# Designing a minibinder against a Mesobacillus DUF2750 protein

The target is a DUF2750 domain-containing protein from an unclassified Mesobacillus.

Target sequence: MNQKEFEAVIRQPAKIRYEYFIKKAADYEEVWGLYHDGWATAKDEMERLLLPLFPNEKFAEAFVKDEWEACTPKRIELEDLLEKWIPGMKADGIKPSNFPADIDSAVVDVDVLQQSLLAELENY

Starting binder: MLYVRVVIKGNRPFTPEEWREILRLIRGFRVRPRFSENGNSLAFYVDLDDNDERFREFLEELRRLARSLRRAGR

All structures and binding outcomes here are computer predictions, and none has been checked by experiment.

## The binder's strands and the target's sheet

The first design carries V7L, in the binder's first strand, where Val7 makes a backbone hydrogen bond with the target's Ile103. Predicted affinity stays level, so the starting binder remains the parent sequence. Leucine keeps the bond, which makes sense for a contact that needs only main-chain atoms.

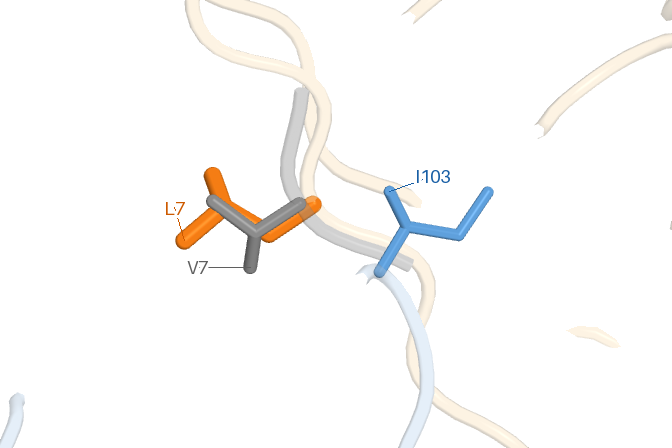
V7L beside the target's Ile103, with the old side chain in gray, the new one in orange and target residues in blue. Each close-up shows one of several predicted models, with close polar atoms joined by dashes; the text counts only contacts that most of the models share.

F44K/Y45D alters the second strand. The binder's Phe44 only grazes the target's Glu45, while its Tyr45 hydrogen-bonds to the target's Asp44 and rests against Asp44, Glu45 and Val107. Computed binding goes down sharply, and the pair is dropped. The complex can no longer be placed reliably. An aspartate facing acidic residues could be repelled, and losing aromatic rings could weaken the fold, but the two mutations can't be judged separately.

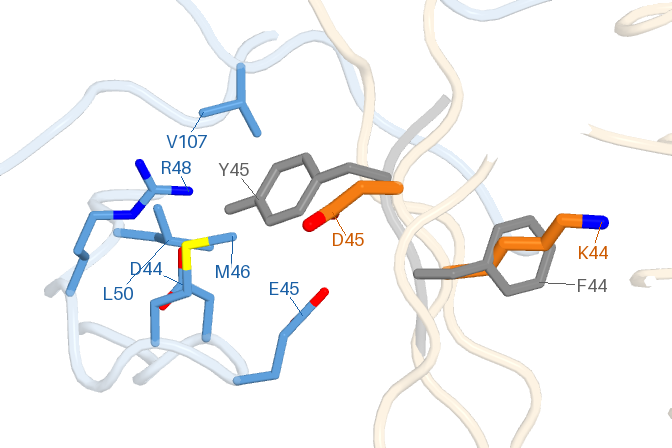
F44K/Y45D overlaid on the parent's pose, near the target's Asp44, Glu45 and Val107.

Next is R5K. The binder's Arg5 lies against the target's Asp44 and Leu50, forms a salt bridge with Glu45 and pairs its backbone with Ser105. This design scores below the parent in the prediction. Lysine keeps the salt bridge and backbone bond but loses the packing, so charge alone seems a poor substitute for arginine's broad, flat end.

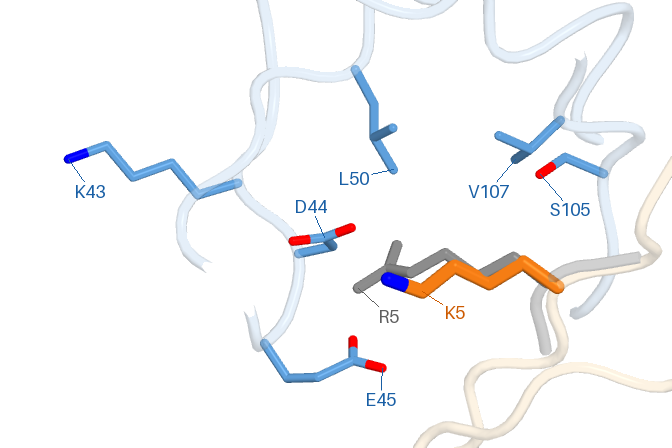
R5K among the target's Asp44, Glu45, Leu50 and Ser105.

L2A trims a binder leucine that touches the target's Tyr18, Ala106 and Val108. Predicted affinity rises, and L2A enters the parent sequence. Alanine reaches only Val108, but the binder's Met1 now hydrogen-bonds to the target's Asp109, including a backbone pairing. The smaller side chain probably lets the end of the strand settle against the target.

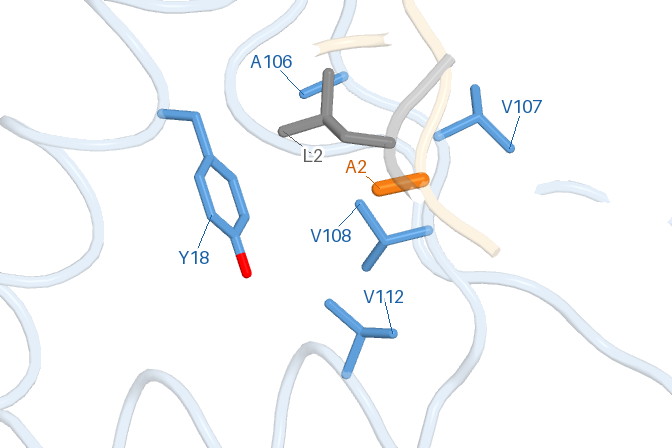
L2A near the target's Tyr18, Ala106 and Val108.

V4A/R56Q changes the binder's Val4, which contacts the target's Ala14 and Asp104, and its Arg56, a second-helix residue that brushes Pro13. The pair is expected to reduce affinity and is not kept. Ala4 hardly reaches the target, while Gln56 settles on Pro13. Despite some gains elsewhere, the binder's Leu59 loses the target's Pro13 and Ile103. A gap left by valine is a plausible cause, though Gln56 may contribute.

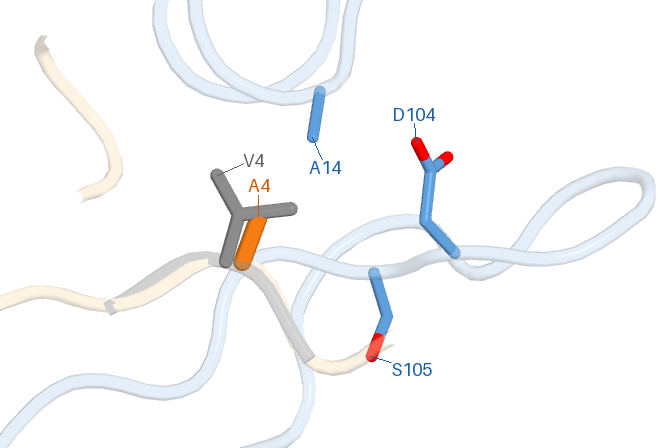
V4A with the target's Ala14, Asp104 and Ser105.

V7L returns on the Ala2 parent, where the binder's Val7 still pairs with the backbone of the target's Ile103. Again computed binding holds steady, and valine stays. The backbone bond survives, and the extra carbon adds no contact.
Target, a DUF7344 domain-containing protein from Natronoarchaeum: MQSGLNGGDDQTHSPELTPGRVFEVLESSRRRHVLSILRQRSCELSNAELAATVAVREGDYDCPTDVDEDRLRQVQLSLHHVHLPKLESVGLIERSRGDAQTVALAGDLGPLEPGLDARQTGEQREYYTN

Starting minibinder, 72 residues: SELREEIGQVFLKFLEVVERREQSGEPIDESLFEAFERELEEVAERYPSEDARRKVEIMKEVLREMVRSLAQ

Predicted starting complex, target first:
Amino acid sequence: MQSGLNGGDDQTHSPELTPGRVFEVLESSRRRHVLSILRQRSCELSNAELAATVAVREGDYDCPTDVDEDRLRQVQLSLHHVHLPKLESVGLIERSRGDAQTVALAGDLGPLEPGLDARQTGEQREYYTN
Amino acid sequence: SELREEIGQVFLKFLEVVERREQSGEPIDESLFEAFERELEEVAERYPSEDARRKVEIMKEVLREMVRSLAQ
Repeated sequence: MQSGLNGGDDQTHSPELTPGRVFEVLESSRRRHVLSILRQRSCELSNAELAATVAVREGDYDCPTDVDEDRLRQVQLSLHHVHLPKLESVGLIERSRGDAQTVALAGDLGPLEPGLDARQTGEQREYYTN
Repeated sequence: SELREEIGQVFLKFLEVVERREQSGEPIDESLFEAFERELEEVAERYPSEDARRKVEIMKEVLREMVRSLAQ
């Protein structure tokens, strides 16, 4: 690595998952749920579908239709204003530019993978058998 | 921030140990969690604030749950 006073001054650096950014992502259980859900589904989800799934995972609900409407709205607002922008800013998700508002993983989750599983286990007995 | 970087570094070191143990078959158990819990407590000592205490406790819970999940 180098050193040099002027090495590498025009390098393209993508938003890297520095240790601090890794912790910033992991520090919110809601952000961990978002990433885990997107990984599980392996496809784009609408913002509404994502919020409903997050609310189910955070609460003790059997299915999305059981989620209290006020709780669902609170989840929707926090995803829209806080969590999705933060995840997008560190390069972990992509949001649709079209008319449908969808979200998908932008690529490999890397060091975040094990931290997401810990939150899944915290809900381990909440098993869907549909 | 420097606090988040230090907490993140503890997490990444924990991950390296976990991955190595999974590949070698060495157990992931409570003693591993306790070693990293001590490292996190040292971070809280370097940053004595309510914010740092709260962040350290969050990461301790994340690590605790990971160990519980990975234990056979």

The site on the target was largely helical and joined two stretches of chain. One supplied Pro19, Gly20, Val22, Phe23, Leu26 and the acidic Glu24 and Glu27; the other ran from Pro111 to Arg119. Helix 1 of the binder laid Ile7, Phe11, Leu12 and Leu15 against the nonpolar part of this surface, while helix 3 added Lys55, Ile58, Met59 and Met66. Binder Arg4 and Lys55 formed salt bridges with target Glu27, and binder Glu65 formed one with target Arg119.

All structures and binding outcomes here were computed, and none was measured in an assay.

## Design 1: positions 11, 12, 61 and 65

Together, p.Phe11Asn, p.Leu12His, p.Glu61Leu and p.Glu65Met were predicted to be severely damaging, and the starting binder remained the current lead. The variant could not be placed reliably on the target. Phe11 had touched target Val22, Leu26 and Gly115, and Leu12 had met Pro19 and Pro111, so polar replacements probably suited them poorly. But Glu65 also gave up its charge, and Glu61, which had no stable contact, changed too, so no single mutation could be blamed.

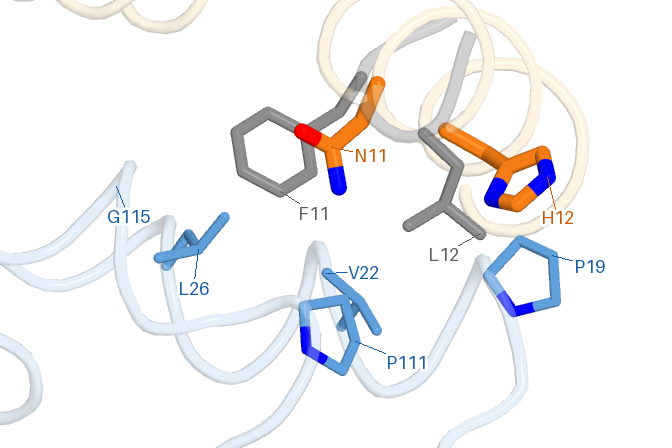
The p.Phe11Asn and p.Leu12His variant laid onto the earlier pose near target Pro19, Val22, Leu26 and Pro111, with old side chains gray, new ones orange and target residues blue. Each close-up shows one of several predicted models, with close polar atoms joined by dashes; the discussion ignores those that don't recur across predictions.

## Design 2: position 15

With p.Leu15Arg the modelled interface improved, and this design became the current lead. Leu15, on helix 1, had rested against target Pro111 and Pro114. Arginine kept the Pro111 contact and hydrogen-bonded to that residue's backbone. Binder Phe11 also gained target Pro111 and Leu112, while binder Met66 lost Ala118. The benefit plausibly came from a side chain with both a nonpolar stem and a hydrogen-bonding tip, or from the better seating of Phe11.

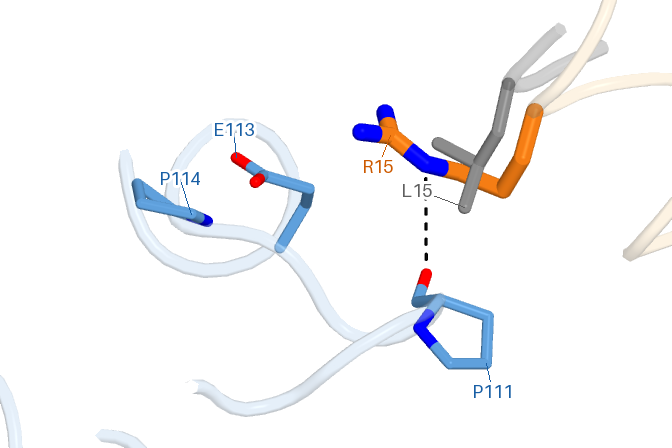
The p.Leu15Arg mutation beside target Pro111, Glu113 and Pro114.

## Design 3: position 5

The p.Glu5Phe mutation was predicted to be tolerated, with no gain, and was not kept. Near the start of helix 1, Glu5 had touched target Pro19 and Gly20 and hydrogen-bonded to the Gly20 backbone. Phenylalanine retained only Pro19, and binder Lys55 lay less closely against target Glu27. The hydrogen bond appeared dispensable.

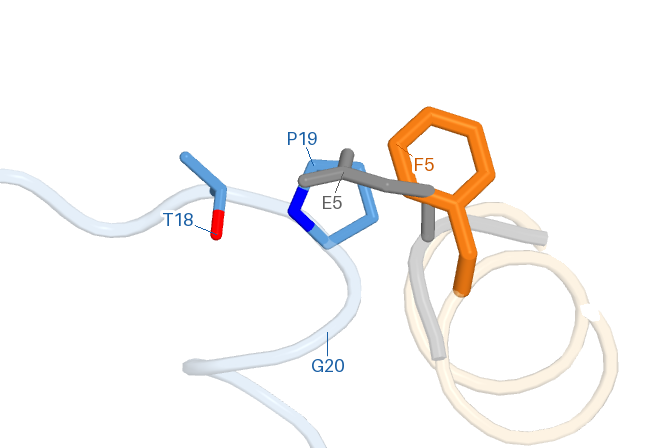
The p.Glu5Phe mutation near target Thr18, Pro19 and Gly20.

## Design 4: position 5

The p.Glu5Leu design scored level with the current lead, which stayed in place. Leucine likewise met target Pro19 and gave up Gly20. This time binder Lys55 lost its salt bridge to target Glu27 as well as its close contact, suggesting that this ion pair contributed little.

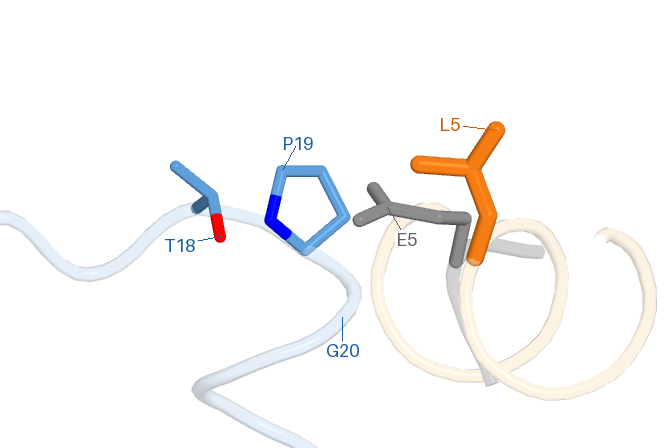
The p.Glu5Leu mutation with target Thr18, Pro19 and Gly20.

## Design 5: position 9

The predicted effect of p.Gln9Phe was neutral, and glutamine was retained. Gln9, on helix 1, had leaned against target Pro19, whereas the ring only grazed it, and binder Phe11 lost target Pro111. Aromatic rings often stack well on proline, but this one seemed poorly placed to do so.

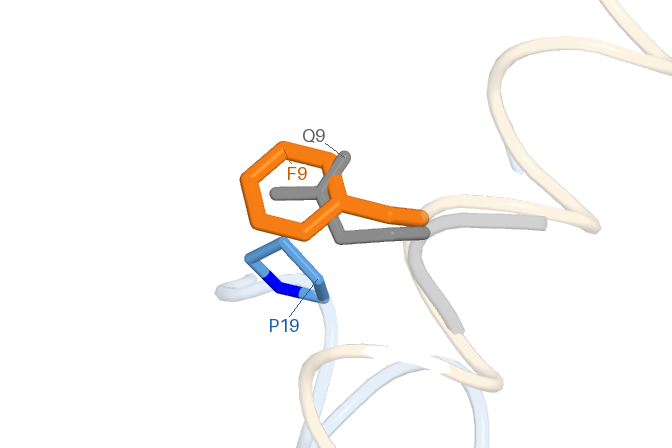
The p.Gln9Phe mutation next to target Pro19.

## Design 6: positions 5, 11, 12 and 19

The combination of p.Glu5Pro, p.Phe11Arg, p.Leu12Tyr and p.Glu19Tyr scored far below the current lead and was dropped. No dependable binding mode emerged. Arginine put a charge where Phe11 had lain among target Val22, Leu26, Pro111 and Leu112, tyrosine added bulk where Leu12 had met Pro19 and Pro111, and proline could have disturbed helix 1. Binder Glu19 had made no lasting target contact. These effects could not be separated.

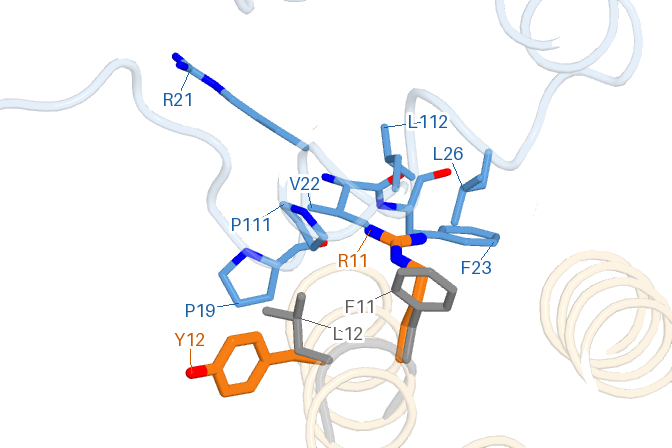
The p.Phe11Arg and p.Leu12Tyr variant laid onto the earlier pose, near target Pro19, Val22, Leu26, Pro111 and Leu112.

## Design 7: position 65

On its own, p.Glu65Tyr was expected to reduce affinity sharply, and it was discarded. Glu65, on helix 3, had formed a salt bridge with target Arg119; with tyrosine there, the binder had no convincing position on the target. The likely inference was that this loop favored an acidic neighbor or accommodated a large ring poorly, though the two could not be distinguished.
·····
→ Problem description: The required output is an exact copy of the lines from the start of the material above through the line containing "F44K/Y45D overlaid on", inclusive, with no pictures in it.

→ Solution for this task:
# Designing a minibinder against a Mesobacillus DUF2750 protein

The target is a DUF2750 domain-containing protein from an unclassified Mesobacillus.

Target sequence: MNQKEFEAVIRQPAKIRYEYFIKKAADYEEVWGLYHDGWATAKDEMERLLLPLFPNEKFAEAFVKDEWEACTPKRIELEDLLEKWIPGMKADGIKPSNFPADIDSAVVDVDVLQQSLLAELENY

Starting binder: MLYVRVVIKGNRPFTPEEWREILRLIRGFRVRPRFSENGNSLAFYVDLDDNDERFREFLEELRRLARSLRRAGR

All structures and binding outcomes here are computer predictions, and none has been checked by experiment.

## The binder's strands and the target's sheet

The first design carries V7L, in the binder's first strand, where Val7 makes a backbone hydrogen bond with the target's Ile103. Predicted affinity stays level, so the starting binder remains the parent sequence. Leucine keeps the bond, which makes sense for a contact that needs only main-chain atoms.

V7L beside the target's Ile103, with the old side chain in gray, the new one in orange and target residues in blue. Each close-up shows one of several predicted models, with close polar atoms joined by dashes; the text counts only contacts that most of the models share.

F44K/Y45D alters the second strand. The binder's Phe44 only grazes the target's Glu45, while its Tyr45 hydrogen-bonds to the target's Asp44 and rests against Asp44, Glu45 and Val107. Computed binding goes down sharply, and the pair is dropped. The complex can no longer be placed reliably. An aspartate facing acidic residues could be repelled, and losing aromatic rings could weaken the fold, but the two mutations can't be judged separately.

F44K/Y45D overlaid on the parent's pose, near the target's Asp44, Glu45 and Val107.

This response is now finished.